As conclusion, let's take a look at how could construction sites look like in the distant future. If the robot companies manage to deliver what are they currently promising, the market will turn to them and the race for maximum efficiency will start. A the end, I think, we will get a set of universal robots, which could perform a multitude of tasks. I could also see closed system, in the style of the current software development (Apple), with one producer, one material, one working process.

Universal robots will bring big savings in time, money and materials. Construction will get cheaper, and as construction gets cheaper, there will be more construction projects going on. This way also the cities and the built environment will be changing on a much faster pace. If there is a new need, cities can respond much faster than before.
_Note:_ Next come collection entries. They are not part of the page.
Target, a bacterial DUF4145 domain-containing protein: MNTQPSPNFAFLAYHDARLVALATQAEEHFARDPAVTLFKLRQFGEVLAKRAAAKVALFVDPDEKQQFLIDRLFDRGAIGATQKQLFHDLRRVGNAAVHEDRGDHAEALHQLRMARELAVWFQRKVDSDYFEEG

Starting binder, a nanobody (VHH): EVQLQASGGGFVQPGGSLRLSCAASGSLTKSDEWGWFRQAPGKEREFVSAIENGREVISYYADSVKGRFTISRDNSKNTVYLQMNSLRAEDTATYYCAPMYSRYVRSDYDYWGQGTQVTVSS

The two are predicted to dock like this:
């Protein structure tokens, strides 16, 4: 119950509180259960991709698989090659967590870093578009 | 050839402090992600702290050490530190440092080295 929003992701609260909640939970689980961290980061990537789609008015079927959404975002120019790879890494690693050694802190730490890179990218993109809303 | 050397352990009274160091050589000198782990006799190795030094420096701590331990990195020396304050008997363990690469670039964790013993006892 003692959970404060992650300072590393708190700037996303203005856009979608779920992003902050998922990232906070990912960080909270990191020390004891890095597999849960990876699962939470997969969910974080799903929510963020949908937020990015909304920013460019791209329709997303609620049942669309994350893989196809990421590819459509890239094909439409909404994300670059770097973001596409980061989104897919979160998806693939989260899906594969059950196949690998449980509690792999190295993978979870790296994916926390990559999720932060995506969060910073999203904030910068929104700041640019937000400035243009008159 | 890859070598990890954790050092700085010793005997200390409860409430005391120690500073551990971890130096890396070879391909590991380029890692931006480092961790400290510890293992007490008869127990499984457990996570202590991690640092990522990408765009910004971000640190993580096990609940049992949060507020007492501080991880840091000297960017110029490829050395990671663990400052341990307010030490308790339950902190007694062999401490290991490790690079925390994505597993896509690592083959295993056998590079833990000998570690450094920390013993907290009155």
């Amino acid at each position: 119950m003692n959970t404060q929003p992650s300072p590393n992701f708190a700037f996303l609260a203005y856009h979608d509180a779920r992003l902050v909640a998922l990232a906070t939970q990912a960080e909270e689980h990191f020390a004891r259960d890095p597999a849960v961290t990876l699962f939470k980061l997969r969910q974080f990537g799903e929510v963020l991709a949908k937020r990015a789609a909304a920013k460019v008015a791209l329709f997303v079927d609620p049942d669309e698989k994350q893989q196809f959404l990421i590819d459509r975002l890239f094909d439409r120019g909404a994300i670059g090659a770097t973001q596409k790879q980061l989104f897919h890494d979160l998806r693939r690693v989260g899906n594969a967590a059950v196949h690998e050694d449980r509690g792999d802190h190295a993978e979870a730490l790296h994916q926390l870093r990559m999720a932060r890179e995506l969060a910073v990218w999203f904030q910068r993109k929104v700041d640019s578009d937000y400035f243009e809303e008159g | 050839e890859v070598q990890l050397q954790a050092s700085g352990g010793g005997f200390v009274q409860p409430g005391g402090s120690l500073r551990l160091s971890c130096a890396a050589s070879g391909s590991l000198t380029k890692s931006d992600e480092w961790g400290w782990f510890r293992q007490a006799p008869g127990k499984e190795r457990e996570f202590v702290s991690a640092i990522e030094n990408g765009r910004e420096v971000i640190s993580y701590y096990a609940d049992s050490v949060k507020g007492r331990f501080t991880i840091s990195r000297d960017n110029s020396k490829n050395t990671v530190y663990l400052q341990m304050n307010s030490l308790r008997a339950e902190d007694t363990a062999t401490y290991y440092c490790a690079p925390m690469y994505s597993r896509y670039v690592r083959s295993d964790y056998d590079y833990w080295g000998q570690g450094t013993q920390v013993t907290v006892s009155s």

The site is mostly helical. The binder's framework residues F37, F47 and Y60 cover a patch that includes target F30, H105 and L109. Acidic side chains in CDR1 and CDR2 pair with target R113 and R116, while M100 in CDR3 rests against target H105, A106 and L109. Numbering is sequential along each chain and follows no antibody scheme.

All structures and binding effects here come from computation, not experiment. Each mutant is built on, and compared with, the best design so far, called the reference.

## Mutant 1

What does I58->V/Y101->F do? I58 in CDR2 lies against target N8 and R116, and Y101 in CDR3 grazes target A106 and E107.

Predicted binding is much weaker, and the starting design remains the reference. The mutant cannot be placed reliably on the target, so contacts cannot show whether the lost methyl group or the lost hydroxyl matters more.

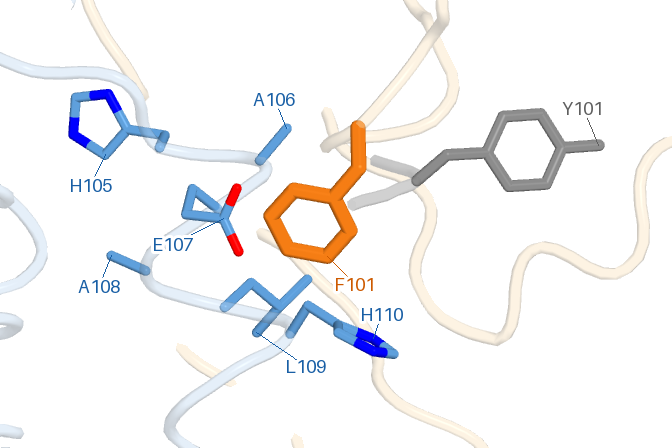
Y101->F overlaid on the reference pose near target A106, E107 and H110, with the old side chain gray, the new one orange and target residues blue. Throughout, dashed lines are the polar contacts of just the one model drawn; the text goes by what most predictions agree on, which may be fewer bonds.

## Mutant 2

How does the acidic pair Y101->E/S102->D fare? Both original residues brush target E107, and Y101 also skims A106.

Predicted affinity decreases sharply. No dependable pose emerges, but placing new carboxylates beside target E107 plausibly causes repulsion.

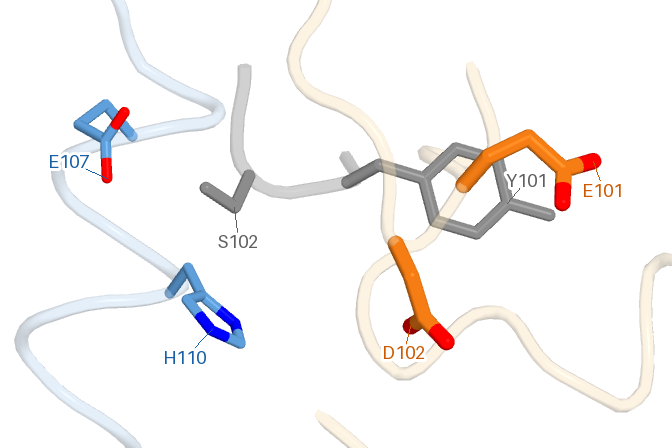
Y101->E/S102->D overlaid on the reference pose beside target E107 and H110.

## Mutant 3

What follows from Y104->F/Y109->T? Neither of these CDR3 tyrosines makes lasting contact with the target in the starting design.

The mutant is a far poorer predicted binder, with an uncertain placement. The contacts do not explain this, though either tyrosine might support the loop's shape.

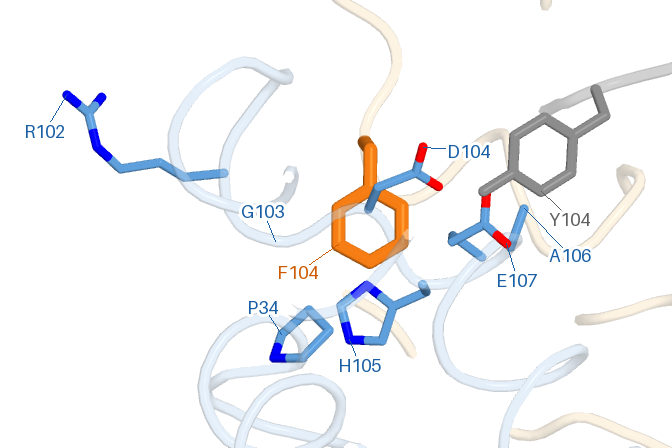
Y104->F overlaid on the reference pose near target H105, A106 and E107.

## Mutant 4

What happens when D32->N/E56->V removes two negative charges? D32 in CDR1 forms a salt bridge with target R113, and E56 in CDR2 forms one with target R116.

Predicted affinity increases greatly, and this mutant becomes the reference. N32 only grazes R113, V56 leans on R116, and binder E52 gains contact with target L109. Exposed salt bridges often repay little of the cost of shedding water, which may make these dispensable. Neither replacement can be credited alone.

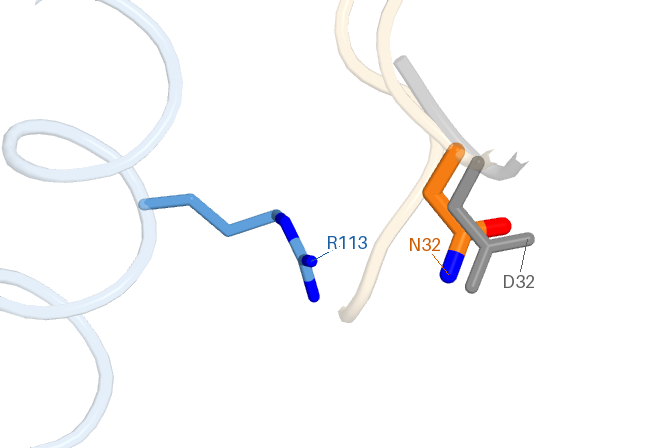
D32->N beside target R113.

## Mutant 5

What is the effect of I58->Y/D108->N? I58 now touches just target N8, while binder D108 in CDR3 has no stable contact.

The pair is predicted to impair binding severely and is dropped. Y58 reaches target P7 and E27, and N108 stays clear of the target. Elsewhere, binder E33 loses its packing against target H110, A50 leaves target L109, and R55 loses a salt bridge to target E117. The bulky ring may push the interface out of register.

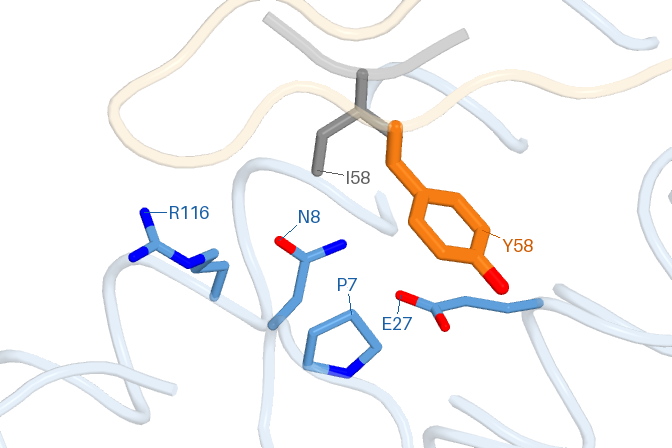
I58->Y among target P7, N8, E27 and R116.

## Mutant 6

They can build up or tear down buildings, roads, infrastructure, in weeks time. This way our built environment will look much more like a living organism, removing dead stock, unused buildings, and placing what it needs on their space.

8. Conclusion

As conclusion, please take these key messages from my essay. Adoption of robotics will most probably be slow, because the AEC industry has to first solve its internal structural problems. Also robots need to be more industry-ready. Just in the 3D printing field there are 65 startups, which got 1 billion $ investment in 2018. There are some very interesting projects, like a robotic scaffolding company from in Münich making robotized scaffoldings, which will be financed by advertising.

Robots promise savings in 20% up to 70% range, which is a lot. There is a lot of potential and we are still looking for niches, where robots could perform better than current construction techniques. I would bet on prefabrication and infrastructure.

On the long run, with aging workforce, robots are inevitable.